═════ DATA ═════
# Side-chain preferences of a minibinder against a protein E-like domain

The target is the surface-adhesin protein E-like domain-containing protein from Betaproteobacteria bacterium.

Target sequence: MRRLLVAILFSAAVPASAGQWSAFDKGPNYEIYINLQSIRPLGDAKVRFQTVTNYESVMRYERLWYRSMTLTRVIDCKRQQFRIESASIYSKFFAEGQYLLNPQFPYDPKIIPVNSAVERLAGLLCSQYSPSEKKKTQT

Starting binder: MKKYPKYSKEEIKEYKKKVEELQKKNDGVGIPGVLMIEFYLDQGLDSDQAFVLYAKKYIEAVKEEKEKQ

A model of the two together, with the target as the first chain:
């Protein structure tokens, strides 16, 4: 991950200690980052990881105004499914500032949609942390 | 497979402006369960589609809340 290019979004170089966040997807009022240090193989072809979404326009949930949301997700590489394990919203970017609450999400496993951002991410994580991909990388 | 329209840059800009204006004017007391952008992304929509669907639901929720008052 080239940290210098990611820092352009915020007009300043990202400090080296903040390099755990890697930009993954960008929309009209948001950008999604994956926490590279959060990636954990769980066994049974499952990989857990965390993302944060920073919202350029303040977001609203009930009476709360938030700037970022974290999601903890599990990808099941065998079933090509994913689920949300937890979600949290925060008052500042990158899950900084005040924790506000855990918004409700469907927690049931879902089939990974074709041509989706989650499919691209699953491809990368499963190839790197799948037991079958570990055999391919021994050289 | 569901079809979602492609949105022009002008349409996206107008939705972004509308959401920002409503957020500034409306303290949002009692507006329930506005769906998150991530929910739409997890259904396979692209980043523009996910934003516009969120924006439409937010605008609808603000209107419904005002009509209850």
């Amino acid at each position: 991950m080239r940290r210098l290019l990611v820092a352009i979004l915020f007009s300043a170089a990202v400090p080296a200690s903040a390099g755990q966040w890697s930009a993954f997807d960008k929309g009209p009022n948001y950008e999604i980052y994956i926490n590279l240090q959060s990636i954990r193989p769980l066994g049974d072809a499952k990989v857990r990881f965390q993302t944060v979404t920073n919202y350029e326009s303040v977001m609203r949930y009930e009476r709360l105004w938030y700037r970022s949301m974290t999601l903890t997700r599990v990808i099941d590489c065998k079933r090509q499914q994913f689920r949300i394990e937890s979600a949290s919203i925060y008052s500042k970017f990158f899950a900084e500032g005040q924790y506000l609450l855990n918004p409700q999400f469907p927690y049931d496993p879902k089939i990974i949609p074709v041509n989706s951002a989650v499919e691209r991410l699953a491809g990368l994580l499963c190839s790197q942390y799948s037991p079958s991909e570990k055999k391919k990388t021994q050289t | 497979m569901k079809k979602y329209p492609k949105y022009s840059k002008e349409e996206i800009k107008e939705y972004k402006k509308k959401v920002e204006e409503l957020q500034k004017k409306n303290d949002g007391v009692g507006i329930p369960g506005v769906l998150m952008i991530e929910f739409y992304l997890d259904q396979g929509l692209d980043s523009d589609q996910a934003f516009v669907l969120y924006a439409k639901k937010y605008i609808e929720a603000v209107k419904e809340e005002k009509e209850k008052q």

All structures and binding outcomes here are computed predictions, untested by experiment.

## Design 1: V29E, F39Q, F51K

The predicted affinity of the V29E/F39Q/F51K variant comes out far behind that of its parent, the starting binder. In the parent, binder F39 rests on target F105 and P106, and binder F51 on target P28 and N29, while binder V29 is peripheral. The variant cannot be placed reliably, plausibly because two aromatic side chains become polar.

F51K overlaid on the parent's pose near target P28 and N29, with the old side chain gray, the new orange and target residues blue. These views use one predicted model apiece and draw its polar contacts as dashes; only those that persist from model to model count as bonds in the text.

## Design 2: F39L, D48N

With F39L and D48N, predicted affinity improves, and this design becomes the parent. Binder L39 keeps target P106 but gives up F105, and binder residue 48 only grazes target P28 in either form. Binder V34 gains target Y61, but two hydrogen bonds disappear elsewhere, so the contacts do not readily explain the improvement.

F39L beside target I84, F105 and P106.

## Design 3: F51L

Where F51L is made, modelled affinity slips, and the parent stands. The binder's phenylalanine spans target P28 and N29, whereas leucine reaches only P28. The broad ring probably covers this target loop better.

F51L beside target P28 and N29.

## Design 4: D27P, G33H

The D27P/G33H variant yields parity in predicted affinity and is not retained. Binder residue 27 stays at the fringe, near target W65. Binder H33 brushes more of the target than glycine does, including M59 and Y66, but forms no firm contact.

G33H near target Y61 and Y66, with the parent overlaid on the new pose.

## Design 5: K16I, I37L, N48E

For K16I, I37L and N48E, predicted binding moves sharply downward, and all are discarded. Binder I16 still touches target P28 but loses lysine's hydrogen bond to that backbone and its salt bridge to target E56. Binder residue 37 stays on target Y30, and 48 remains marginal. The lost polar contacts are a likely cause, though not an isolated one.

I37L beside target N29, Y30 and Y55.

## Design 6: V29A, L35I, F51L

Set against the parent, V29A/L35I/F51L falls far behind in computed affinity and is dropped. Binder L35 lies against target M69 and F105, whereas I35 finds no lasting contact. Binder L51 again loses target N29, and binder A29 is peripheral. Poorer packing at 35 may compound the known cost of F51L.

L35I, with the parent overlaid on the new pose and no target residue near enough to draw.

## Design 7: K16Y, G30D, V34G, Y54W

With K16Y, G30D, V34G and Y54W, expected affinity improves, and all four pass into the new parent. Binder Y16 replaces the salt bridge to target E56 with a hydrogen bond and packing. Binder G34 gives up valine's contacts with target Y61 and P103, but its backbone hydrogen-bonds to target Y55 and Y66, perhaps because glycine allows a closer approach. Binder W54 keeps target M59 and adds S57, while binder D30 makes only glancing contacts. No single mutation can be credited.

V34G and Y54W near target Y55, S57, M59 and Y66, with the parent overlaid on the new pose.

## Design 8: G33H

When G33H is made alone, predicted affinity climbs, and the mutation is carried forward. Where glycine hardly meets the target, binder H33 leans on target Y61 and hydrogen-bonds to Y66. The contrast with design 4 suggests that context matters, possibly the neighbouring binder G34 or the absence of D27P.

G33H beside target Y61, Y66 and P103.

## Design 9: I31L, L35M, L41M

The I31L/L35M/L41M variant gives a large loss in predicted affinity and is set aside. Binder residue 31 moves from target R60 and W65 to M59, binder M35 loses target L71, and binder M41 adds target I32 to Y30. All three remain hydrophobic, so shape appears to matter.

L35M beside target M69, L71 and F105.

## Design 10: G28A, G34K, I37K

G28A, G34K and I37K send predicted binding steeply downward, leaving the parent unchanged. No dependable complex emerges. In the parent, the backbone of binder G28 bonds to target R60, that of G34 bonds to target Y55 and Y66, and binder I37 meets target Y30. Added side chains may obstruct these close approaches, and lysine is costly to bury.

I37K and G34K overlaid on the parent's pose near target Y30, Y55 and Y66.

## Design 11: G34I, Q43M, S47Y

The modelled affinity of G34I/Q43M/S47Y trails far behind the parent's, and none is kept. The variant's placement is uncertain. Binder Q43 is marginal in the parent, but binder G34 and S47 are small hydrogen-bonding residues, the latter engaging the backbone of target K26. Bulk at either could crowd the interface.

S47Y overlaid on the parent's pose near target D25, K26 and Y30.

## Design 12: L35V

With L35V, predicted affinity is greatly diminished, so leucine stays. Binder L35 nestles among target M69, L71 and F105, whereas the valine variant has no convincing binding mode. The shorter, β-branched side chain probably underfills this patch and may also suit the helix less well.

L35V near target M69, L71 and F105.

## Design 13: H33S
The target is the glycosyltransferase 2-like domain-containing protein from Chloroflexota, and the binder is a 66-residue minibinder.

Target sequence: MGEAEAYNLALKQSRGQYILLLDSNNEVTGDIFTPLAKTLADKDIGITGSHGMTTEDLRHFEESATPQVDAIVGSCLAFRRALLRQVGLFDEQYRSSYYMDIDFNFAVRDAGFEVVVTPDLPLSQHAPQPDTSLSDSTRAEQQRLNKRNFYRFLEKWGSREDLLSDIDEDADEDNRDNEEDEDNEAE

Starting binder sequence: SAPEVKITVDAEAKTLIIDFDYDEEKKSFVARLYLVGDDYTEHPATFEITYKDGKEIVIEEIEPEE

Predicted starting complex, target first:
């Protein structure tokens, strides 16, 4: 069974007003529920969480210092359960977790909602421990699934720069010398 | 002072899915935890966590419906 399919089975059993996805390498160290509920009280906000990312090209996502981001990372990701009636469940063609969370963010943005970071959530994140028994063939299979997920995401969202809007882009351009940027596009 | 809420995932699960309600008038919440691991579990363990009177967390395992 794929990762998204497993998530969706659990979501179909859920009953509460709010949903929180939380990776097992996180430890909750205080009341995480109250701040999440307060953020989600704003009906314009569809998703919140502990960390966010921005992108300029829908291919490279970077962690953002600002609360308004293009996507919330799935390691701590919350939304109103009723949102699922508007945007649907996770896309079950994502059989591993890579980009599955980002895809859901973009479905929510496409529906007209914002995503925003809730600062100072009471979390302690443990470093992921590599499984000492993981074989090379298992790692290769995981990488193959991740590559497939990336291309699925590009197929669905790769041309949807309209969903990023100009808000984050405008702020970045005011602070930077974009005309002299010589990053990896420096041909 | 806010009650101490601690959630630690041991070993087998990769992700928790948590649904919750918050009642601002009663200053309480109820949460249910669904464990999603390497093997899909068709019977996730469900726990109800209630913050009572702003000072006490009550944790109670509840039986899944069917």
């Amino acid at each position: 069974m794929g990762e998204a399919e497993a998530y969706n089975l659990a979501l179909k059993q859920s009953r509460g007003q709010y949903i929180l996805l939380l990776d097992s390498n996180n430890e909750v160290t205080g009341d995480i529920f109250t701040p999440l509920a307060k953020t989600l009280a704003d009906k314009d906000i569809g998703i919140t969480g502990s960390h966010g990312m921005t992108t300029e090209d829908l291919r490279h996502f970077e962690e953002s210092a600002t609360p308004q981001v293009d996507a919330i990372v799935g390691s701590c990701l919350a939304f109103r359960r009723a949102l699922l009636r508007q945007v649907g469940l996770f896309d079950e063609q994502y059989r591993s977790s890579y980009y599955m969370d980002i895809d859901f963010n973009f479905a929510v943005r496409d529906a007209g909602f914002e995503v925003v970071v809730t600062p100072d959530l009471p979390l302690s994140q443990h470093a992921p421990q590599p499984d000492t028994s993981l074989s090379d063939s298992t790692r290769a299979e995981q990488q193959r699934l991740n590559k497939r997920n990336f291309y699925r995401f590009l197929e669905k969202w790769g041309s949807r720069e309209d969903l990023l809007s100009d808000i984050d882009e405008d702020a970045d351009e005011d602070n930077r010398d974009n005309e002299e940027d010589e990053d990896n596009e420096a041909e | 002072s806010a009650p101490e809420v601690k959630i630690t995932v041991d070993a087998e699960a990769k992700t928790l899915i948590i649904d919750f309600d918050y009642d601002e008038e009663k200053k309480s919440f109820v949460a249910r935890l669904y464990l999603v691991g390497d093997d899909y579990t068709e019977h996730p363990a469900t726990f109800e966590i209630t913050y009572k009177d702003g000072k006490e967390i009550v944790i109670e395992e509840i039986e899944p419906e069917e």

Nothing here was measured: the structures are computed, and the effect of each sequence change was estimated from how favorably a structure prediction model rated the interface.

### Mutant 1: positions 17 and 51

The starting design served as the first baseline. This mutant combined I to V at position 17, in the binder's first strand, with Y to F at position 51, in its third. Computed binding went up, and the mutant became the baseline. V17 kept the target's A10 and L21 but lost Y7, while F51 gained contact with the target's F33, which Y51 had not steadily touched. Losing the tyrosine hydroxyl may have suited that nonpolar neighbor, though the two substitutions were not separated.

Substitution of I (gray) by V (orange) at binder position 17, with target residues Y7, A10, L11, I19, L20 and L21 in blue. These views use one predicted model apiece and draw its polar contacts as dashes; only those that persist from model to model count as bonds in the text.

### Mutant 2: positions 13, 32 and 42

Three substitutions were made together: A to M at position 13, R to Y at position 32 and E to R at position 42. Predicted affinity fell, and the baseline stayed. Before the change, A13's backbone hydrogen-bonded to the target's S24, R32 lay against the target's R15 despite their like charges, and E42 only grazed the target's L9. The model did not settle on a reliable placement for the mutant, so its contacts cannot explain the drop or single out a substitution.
═════
YOUR INSTRUCTIONS –
Retype only this portion of the data above: the line containing "## Design 3: F51L", the line containing "## Design 7: K16Y, G30D, V34G, Y54W", and all lines between them, exactly.

TASK RESPONSE –
## Design 3: F51L

Where F51L is made, modelled affinity slips, and the parent stands. The binder's phenylalanine spans target P28 and N29, whereas leucine reaches only P28. The broad ring probably covers this target loop better.

F51L beside target P28 and N29.

## Design 4: D27P, G33H

The D27P/G33H variant yields parity in predicted affinity and is not retained. Binder residue 27 stays at the fringe, near target W65. Binder H33 brushes more of the target than glycine does, including M59 and Y66, but forms no firm contact.

G33H near target Y61 and Y66, with the parent overlaid on the new pose.

## Design 5: K16I, I37L, N48E

For K16I, I37L and N48E, predicted binding moves sharply downward, and all are discarded. Binder I16 still touches target P28 but loses lysine's hydrogen bond to that backbone and its salt bridge to target E56. Binder residue 37 stays on target Y30, and 48 remains marginal. The lost polar contacts are a likely cause, though not an isolated one.

I37L beside target N29, Y30 and Y55.

## Design 6: V29A, L35I, F51L

Set against the parent, V29A/L35I/F51L falls far behind in computed affinity and is dropped. Binder L35 lies against target M69 and F105, whereas I35 finds no lasting contact. Binder L51 again loses target N29, and binder A29 is peripheral. Poorer packing at 35 may compound the known cost of F51L.

L35I, with the parent overlaid on the new pose and no target residue near enough to draw.

## Design 7: K16Y, G30D, V34G, Y54W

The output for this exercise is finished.